Um relâmpago entre um piscar de olhos.
Um frio gelado que percorre o corpo todo.
E nada volta a ser o que era.

A trovoada avisa da tempestade a chegar.
O céu enche-se de nuvens que roubam a luz.

As coisas mudaram de cor.
Vamos ter de nos despedir.

Uma fração de segundo é suficiente para matar a eternidade.
Virar a realidade do avesso e deixarmos de saber quem somos.

O paradoxo do amor em todo o seu esplendor.
A crueza dos homens – a nudez do mundo.
A vida numa das suas mais belas epopeias.

O amor que acaba por matar.

O adeus inevitável.
Racional, leve e lento.
Um torpor involuntário que anestesia a consciência.

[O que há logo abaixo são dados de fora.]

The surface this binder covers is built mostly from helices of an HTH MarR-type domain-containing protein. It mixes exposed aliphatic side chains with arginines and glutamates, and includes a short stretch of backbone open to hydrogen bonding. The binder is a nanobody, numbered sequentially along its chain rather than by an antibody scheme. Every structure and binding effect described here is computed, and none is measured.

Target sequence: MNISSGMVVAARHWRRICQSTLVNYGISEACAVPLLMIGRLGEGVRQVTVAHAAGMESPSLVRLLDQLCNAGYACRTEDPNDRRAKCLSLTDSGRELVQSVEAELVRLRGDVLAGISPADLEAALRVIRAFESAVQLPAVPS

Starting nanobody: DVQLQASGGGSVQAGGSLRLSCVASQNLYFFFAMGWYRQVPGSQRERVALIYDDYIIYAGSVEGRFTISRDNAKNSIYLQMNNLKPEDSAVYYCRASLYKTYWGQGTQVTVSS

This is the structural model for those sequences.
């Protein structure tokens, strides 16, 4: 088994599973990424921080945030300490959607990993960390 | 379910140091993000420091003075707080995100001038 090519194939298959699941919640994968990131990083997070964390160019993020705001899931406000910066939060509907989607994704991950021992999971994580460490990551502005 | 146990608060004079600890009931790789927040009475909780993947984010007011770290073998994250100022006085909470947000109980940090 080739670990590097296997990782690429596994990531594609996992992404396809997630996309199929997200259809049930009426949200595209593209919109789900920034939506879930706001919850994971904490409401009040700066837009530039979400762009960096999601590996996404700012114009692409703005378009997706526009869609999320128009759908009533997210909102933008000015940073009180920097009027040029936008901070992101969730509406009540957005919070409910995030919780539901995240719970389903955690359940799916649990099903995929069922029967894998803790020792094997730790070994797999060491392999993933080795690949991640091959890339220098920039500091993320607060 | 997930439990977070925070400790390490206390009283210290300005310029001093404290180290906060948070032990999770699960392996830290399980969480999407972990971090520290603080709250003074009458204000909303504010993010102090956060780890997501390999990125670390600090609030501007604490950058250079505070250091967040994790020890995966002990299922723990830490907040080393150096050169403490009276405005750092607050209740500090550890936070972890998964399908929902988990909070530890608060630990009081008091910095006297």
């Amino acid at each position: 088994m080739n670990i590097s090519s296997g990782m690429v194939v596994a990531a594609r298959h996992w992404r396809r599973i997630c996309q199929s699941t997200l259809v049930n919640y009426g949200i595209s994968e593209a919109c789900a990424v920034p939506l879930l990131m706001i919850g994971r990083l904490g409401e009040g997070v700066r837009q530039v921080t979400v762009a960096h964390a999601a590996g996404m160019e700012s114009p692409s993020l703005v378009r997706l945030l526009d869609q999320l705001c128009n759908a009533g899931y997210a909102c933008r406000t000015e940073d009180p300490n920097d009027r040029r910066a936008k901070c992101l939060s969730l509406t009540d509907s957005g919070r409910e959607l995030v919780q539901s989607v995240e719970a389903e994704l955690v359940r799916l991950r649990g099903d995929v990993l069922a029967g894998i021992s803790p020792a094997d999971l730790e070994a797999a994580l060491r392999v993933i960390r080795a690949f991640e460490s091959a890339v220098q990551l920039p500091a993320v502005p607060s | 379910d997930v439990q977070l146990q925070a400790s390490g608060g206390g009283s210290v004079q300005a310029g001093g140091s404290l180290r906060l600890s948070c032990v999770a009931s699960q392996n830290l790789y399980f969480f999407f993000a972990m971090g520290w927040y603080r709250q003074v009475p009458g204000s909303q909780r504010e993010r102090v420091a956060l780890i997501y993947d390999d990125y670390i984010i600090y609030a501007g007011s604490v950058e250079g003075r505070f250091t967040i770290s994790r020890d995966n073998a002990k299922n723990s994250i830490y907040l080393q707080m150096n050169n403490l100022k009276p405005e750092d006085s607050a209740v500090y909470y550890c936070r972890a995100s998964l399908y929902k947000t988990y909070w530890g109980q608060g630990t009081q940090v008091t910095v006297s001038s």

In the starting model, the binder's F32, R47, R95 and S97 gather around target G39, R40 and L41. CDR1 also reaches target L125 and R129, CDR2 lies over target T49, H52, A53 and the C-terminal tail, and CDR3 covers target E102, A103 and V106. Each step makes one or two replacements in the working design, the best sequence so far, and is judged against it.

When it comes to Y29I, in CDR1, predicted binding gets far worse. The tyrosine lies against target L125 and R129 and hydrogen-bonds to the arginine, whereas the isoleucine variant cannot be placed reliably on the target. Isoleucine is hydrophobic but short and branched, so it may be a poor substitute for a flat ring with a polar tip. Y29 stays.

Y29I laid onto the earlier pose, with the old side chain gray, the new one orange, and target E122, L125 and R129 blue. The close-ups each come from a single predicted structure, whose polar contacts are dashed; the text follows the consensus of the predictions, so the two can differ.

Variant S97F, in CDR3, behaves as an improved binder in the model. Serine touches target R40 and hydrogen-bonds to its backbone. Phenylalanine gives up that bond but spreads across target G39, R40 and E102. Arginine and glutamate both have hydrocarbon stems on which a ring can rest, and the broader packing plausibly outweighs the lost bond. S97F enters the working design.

Amámos profundamente alguém que,
No tempo que duram mil dias,
Transformou amor em obsessão,
Liberdade em dependência,
Alegria em tristeza.

Amámos profundamente alguém que nos destrói.
Que nos faz ficar aquém dos sonhos de sempre.
Amámos profundamente alguém que nos convence a desistir de quem somos.

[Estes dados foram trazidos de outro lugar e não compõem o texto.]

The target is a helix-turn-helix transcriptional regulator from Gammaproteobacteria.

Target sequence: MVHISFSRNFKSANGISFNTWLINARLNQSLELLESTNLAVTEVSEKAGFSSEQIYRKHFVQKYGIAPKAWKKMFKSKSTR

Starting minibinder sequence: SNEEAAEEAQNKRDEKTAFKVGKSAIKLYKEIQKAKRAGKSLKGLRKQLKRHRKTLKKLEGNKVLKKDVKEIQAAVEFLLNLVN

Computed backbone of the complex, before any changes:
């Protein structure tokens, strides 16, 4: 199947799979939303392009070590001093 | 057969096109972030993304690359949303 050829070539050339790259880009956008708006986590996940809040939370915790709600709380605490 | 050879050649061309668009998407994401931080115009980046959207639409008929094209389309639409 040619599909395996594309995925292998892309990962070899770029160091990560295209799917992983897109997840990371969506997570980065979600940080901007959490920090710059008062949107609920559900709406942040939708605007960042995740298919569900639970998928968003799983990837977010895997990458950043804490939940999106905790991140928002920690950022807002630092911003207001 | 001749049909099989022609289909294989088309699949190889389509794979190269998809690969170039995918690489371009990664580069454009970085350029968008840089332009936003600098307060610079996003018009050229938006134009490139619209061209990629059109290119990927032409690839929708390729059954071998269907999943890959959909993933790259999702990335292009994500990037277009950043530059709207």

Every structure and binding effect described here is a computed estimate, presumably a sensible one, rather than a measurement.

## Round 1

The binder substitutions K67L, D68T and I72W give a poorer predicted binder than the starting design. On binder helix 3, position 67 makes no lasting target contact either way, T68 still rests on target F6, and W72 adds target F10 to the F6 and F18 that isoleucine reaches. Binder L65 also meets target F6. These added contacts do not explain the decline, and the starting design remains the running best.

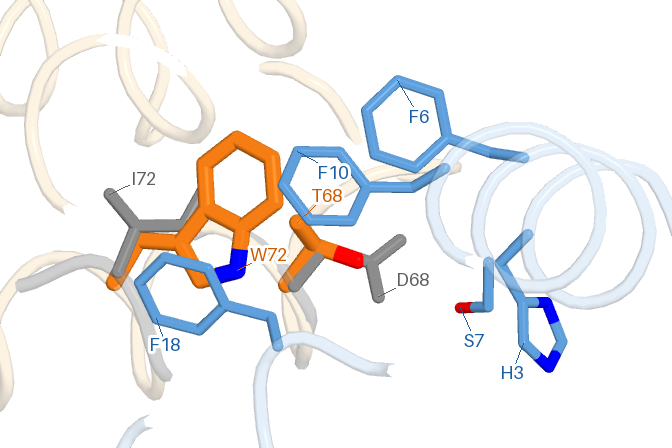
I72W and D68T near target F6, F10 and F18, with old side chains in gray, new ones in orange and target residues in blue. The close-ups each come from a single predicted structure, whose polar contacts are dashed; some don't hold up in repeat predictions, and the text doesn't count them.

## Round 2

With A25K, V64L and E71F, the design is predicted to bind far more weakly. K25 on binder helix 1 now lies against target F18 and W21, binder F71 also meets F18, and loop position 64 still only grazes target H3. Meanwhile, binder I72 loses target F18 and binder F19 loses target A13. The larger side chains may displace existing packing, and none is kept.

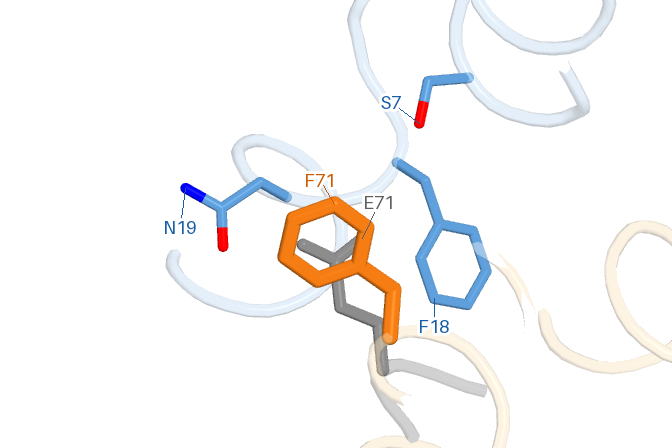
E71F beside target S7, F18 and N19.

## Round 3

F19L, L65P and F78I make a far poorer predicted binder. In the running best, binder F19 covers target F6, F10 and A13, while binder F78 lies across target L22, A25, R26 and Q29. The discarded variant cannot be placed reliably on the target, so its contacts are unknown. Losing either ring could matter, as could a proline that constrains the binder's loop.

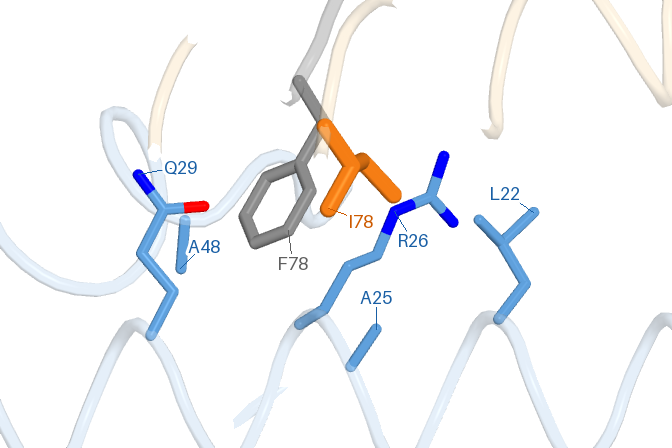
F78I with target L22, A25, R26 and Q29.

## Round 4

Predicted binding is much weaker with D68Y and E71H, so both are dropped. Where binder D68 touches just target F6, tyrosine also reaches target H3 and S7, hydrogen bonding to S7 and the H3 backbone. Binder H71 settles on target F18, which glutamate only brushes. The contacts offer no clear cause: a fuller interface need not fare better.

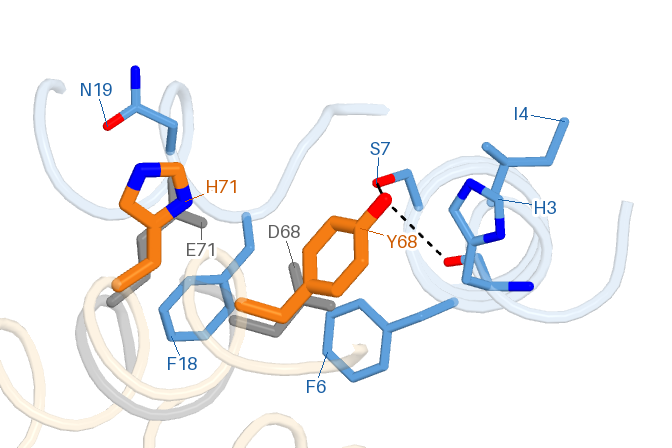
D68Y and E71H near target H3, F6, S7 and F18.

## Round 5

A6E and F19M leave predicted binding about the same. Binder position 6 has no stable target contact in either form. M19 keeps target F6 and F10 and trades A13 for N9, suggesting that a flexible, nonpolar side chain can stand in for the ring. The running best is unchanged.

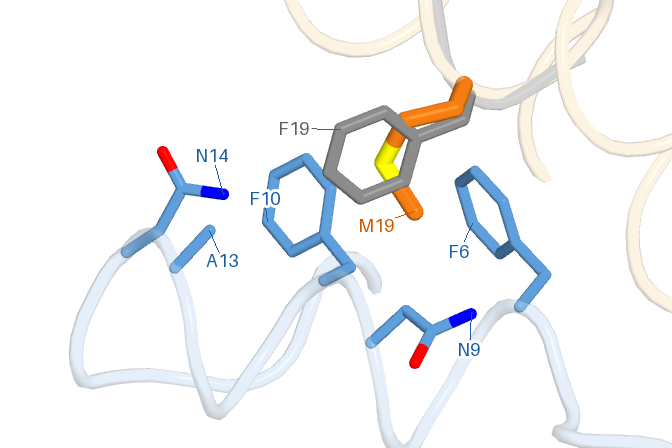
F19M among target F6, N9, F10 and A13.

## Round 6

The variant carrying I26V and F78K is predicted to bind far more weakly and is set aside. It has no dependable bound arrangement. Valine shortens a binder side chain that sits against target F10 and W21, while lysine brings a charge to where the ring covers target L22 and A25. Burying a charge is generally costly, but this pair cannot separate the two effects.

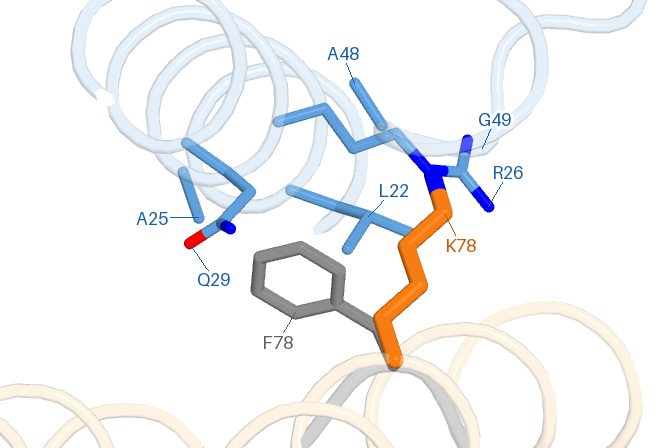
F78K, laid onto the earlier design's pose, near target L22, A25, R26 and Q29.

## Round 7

Não de forma visível e nunca de uma assentada só.
Tão paulatinamente que podemos demorar a vida inteira a reparar no absurdo
Que nos tornámos.
No quão deixámos de ser.

Começámos por negar.
Arranjámos desculpas, desvalorizámos, fingimos que não aconteceu.
Aceitámos que o problema está em nós.
Decidimos, racionalmente, não querer ver.

Castrar a liberdade em prol da ilusão de segurança – tão legítima como irracional.
Ou acordar a coragem – esse super poder que, na maior parte do tempo, nos esquecemos que temos.

Decidir o dia do calendário.
Analisar, pela última vez, os ângulos todos.
Medir a felicidade prometida.
Marcar a despedida.

Encher a alma de coragem e virar as costas.
Enfrentar a verdade – a dor de ter falhado.
E a salvação – a certeza de ter tentado tudo.
A certeza de termos sido a melhor versão do que alguma vez fomos.
A certeza de que superámos as nossas expectativas, e que isso basta.

Porque a única verdade que devemos exigir, é a nossa.
E desistir ,às vezes, é tudo o que resta para nos salvarmos.

***

Há sempre uma hora em que a dúvida aparece.
Uma hora em que pomos em causa a decisão que tomámos e tentámos imaginar como poderia ter sido.
A hora em que devemos agradecer à racionalidade – ao poder que ela nos dá para nos libertarmos.